Los otros cambios que continúan a la espera

Enrique Clemente Navarro
Enrique clemente MADRID / LA VOZ

ESPAÑA

La legislatura se va a acabar con una reforma exprés de la Constitución con el objetivo de transmitir confianza a los mercados, patrocinada por la canciller alemana Angela Merkel. Una modificación que, según el Gobierno, no podía esperar, ante las nuevas turbulencias financieras que se prevén para este mes, y que, por tanto, no puede someterse a referendo.

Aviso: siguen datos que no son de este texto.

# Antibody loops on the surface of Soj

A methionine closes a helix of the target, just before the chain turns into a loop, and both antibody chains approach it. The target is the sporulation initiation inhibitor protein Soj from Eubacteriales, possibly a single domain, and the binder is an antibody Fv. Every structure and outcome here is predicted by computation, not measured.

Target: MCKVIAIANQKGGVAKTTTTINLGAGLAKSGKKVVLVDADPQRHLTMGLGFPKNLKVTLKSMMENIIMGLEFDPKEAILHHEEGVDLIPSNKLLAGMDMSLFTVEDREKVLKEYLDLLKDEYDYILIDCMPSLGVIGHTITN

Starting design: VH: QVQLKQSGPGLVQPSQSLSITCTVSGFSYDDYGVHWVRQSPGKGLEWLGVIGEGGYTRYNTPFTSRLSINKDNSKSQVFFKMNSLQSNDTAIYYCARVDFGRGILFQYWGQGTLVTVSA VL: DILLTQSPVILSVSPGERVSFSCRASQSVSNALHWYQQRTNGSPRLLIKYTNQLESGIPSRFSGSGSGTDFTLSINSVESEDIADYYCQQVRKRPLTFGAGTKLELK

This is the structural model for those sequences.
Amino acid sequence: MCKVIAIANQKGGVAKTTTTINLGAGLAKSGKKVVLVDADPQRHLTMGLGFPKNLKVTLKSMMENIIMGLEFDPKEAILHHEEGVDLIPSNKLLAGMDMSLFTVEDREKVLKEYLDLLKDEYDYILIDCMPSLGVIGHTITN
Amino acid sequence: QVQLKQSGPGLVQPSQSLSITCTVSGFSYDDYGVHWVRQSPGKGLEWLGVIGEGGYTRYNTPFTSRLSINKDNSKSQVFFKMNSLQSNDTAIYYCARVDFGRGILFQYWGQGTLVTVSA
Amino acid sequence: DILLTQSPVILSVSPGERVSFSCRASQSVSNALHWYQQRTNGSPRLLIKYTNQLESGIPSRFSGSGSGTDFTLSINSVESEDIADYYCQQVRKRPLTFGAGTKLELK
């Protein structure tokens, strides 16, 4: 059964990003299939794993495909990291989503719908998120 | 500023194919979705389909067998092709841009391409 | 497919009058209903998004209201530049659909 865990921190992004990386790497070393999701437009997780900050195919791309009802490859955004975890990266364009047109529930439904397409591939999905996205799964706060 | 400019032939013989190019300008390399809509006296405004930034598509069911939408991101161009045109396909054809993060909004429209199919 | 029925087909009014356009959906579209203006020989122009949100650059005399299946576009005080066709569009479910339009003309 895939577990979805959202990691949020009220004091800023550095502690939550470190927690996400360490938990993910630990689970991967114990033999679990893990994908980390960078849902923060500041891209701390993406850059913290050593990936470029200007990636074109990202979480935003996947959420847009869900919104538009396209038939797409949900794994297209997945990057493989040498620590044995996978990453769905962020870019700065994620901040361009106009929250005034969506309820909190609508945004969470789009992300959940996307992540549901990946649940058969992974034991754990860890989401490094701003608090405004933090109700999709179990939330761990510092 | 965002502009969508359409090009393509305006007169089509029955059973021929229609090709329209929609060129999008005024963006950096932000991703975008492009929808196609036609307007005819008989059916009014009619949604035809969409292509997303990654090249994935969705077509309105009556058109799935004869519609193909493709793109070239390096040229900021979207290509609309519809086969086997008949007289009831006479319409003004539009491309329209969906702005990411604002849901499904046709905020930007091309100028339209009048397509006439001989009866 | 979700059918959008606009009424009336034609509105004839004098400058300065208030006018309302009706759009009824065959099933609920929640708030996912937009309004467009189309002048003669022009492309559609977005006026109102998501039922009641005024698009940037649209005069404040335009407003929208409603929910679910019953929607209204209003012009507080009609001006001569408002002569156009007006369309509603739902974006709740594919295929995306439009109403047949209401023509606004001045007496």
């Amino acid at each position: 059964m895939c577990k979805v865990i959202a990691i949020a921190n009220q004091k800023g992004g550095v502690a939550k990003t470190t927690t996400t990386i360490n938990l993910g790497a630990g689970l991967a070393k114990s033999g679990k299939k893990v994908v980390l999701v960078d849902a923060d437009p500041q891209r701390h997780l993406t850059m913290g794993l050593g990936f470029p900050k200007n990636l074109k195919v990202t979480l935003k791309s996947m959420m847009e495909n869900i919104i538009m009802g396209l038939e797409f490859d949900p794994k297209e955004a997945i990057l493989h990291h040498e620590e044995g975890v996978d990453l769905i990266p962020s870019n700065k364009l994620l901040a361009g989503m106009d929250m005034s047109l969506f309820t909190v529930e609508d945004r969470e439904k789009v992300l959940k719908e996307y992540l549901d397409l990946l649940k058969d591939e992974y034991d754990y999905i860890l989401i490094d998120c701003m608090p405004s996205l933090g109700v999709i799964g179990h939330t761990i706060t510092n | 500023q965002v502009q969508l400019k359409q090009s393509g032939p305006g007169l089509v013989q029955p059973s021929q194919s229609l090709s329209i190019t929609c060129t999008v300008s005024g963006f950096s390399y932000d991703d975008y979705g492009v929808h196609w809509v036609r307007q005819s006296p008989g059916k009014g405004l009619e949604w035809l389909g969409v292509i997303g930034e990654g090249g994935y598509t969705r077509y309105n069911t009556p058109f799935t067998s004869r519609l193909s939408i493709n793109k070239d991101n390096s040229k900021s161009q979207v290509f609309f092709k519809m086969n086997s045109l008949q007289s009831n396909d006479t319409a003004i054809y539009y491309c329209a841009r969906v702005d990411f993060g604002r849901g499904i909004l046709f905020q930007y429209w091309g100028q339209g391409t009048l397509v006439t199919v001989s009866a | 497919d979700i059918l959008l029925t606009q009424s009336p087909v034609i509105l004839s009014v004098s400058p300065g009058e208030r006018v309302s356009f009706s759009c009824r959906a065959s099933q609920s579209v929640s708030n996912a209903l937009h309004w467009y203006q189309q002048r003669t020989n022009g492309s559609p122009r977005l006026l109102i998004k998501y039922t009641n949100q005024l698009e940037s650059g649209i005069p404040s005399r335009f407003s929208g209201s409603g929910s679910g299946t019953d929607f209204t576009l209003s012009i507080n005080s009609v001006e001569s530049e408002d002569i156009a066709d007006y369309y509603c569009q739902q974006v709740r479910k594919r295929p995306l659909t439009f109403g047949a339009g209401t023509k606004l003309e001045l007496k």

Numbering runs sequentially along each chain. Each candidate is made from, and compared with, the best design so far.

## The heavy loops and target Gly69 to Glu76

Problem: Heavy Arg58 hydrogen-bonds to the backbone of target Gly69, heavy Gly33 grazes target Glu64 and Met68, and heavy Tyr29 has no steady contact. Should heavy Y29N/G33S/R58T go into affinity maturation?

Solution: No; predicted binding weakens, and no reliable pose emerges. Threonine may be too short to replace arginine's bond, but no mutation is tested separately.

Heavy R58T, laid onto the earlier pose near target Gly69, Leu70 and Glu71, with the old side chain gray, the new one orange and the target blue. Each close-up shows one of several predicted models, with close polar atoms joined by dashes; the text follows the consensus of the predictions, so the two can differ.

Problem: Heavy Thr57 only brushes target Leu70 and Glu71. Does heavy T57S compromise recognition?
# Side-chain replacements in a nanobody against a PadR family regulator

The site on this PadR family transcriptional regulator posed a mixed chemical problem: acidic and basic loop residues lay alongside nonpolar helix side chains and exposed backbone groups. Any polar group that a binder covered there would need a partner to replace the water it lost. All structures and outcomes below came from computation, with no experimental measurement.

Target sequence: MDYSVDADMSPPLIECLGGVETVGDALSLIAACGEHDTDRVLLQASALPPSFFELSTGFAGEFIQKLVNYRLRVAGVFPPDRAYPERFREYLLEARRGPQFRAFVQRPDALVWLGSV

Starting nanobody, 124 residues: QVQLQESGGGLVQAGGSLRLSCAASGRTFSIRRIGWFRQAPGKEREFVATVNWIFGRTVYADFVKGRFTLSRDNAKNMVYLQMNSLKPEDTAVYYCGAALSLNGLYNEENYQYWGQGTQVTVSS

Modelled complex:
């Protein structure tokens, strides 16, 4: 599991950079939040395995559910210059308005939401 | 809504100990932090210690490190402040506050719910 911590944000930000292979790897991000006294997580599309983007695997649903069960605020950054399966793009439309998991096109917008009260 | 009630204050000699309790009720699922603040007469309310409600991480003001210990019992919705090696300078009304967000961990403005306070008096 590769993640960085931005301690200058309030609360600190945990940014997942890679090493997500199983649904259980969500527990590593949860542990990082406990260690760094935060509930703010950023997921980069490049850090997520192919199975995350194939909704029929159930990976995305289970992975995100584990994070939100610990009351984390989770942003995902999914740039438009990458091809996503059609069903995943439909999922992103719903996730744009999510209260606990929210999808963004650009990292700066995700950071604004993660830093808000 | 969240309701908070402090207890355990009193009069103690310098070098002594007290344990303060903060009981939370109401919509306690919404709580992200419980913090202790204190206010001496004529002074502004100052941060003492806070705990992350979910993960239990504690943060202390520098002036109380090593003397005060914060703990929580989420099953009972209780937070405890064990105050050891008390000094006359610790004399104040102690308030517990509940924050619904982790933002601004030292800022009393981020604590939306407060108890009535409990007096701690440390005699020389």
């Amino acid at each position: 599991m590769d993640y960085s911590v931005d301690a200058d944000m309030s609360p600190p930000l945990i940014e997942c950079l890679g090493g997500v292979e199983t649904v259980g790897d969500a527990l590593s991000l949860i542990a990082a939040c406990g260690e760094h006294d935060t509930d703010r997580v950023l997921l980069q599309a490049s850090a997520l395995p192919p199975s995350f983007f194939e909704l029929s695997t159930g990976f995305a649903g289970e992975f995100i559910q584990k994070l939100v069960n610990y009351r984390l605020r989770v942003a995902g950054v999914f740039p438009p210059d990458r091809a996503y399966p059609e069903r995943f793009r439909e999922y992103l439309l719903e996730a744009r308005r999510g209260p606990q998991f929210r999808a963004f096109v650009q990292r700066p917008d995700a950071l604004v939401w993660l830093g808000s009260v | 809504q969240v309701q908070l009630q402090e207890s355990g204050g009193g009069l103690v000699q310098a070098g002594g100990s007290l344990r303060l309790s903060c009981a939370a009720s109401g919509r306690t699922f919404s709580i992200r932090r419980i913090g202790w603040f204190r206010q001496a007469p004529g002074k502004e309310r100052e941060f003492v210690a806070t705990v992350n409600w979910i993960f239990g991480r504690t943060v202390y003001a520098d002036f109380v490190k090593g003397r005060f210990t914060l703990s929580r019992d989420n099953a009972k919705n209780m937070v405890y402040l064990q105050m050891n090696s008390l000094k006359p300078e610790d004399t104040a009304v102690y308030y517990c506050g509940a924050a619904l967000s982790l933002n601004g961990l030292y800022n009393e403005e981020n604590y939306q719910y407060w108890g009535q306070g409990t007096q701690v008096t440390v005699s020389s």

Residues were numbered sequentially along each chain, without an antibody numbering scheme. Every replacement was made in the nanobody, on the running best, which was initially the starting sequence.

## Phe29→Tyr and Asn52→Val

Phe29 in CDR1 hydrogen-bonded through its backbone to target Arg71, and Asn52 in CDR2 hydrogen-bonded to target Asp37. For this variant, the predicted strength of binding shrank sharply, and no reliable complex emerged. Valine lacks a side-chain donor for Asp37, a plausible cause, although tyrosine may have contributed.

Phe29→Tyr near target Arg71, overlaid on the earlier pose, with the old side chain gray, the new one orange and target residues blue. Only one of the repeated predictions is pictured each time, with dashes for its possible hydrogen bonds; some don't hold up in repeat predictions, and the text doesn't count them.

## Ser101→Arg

Mientras, otra reforma que destacados constitucionalistas llevan tiempo considerando urgente e indispensable, como es la definición y el cierre del modelo territorial, sigue aplazada sine die. Se trataría de establecer claramente las competencias que corresponden al Estado y a las comunidades autónomas. Esto permitiría que no se esté reabriendo una y otra vez el debate sobre el reparto competencial, bajo la presión de los partidos nacionalistas, que llegó a su punto álgido cuando se reformó el Estatuto catalán. Y, además, se evitarían las actuales duplicidades que disparan el gasto público de forma innecesaria.

Los dos grandes partidos tampoco se han puesto de acuerdo para acometer los cambios que necesita el Senado, en la actualidad totalmente prescindible, para convertirlo en una auténtica Cámara de representación territorial, como mandata la Carta Magna. Ni siquiera lo han hecho en algo tan obvio como cambiar la sangrante preferencia del varón sobre la mujer en la sucesión a la Corona. Estas era dos de los cuatro cambios que propuso Rodríguez Zapatero cuando llegó al poder y que decayeron en la segunda legislatura ante la falta de consenso entre socialistas y populares. El acuerdo que ha venido impuesto desde fuera.